(Records excerpted from a collection)
----------
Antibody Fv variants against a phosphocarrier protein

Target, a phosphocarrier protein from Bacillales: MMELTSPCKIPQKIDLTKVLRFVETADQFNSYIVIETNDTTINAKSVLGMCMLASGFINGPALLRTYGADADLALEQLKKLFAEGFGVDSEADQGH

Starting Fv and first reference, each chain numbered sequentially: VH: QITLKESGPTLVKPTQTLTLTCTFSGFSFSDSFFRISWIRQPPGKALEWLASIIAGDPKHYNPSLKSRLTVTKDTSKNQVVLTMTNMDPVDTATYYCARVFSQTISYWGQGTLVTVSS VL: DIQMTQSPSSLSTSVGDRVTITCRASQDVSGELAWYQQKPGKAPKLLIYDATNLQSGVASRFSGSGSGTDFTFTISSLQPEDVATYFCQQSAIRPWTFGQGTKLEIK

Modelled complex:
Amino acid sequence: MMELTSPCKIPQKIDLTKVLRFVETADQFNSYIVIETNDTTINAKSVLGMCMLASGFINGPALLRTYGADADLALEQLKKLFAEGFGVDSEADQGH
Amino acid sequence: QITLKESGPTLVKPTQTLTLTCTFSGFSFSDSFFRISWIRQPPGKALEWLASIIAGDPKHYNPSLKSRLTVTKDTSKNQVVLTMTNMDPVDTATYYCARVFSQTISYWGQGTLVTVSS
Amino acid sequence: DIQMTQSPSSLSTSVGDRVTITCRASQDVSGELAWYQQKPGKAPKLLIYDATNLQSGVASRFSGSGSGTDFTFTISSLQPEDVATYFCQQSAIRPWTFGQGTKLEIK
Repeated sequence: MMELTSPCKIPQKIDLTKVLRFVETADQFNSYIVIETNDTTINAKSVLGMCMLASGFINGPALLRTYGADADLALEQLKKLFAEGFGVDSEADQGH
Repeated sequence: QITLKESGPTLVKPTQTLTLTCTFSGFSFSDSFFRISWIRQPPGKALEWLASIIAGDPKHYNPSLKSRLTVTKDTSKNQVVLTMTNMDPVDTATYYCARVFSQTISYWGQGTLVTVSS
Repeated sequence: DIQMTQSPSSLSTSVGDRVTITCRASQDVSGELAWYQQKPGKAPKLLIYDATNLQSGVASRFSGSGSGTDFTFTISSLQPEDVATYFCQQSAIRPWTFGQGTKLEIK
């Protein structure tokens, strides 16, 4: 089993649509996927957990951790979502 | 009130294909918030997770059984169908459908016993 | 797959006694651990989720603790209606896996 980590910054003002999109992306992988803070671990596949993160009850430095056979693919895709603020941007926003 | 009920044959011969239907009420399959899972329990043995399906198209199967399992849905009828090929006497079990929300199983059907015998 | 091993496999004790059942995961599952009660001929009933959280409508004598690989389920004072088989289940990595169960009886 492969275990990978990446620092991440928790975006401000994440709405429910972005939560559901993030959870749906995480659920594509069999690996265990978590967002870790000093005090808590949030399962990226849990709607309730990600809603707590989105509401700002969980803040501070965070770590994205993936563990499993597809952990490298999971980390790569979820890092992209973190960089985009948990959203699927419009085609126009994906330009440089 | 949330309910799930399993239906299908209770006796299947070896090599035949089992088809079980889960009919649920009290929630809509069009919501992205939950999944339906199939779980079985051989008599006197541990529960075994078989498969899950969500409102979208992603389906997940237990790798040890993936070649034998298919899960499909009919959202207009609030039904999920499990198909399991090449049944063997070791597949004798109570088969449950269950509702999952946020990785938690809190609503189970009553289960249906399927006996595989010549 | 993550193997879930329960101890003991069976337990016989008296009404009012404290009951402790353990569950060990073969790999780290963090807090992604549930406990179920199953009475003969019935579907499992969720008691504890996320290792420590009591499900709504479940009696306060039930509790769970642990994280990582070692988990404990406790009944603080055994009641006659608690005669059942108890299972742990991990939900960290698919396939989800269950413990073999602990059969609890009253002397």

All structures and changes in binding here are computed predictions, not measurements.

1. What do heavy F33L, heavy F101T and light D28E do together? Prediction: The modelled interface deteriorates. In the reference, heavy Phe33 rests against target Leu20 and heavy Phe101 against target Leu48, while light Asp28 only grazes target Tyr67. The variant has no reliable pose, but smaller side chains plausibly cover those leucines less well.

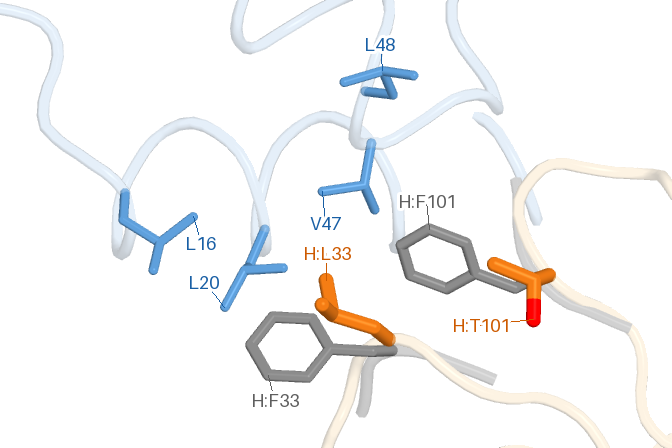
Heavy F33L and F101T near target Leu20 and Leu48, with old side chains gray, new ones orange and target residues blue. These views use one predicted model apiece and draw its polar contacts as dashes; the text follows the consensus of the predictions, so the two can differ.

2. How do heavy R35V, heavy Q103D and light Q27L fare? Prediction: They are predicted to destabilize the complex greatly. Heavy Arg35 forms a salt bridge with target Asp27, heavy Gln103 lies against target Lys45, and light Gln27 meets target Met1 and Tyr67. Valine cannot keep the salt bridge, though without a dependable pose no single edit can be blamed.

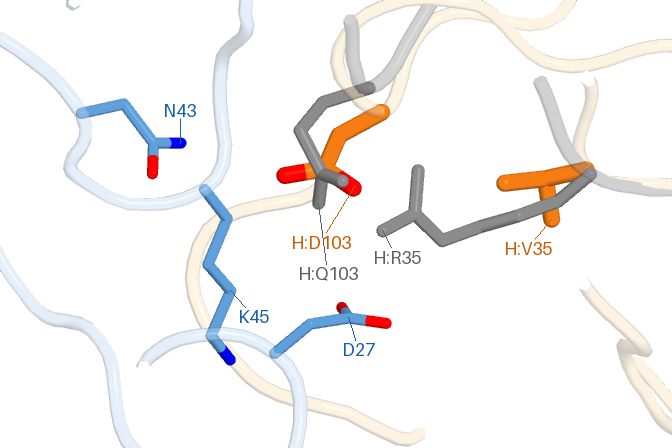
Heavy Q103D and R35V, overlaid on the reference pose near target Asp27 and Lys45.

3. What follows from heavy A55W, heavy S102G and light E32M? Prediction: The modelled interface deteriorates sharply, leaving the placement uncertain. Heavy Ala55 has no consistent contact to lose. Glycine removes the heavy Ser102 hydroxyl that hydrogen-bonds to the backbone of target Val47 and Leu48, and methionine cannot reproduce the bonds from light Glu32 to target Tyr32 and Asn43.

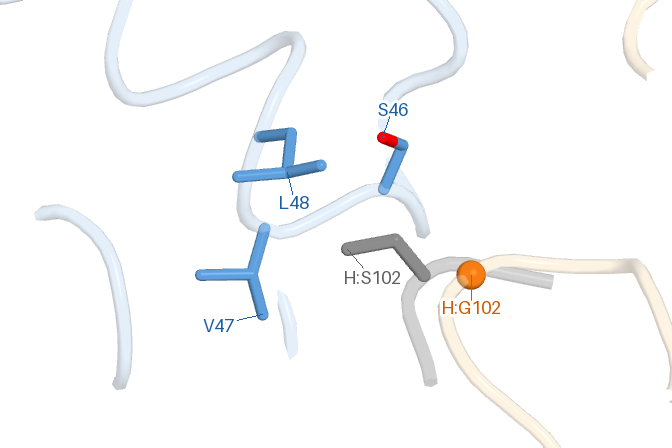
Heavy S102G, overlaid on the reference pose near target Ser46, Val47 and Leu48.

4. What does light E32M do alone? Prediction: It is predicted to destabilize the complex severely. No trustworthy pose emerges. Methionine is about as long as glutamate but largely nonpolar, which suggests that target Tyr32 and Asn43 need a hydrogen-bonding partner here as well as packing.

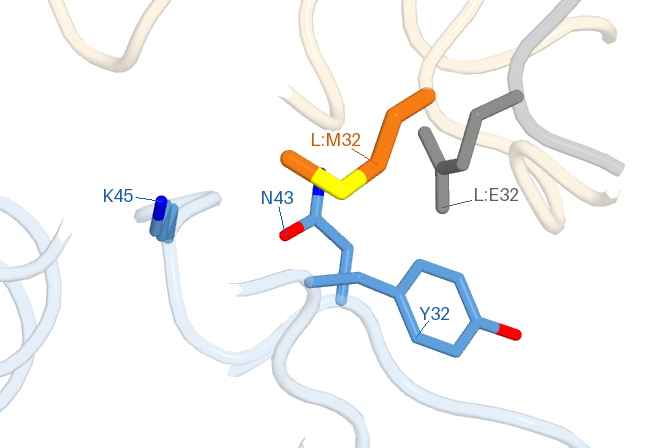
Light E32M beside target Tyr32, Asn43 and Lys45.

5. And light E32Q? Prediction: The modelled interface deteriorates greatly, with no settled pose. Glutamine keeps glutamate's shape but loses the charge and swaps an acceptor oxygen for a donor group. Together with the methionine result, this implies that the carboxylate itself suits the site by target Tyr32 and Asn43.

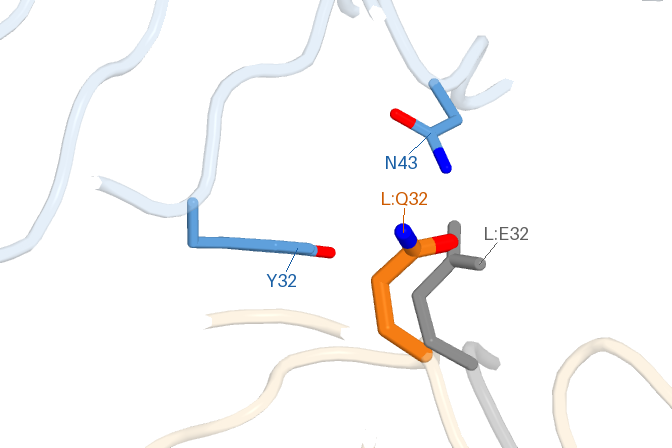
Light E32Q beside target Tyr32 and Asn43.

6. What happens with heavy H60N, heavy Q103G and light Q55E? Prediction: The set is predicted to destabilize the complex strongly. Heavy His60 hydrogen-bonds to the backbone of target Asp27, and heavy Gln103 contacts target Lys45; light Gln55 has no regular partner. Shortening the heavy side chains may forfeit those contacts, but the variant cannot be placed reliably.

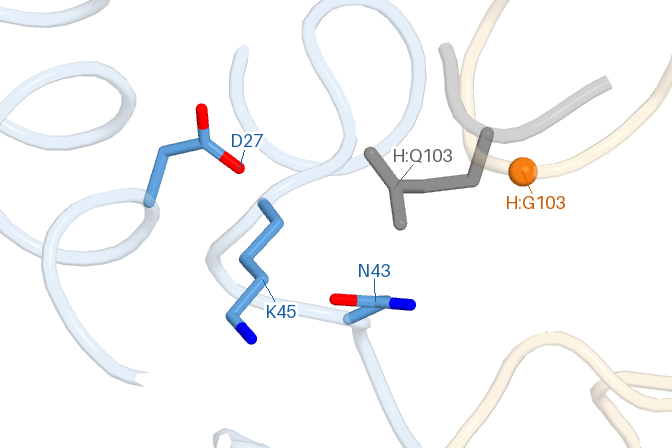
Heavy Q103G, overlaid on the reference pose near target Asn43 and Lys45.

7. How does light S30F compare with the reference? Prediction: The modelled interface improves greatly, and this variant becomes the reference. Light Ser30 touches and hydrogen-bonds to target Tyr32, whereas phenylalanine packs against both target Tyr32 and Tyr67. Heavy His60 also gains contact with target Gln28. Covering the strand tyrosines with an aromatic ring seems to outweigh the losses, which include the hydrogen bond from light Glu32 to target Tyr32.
----------
WHAT YOU WILL DO
The first line of the entries above and every line after it, up to and including the line with "Target, a phosphocarrier", should be set down exactly.

RESULT OF THIS TASK
Antibody Fv variants against a phosphocarrier protein

Target, a phosphocarrier protein from Bacillales: MMELTSPCKIPQKIDLTKVLRFVETADQFNSYIVIETNDTTINAKSVLGMCMLASGFINGPALLRTYGADADLALEQLKKLFAEGFGVDSEADQGH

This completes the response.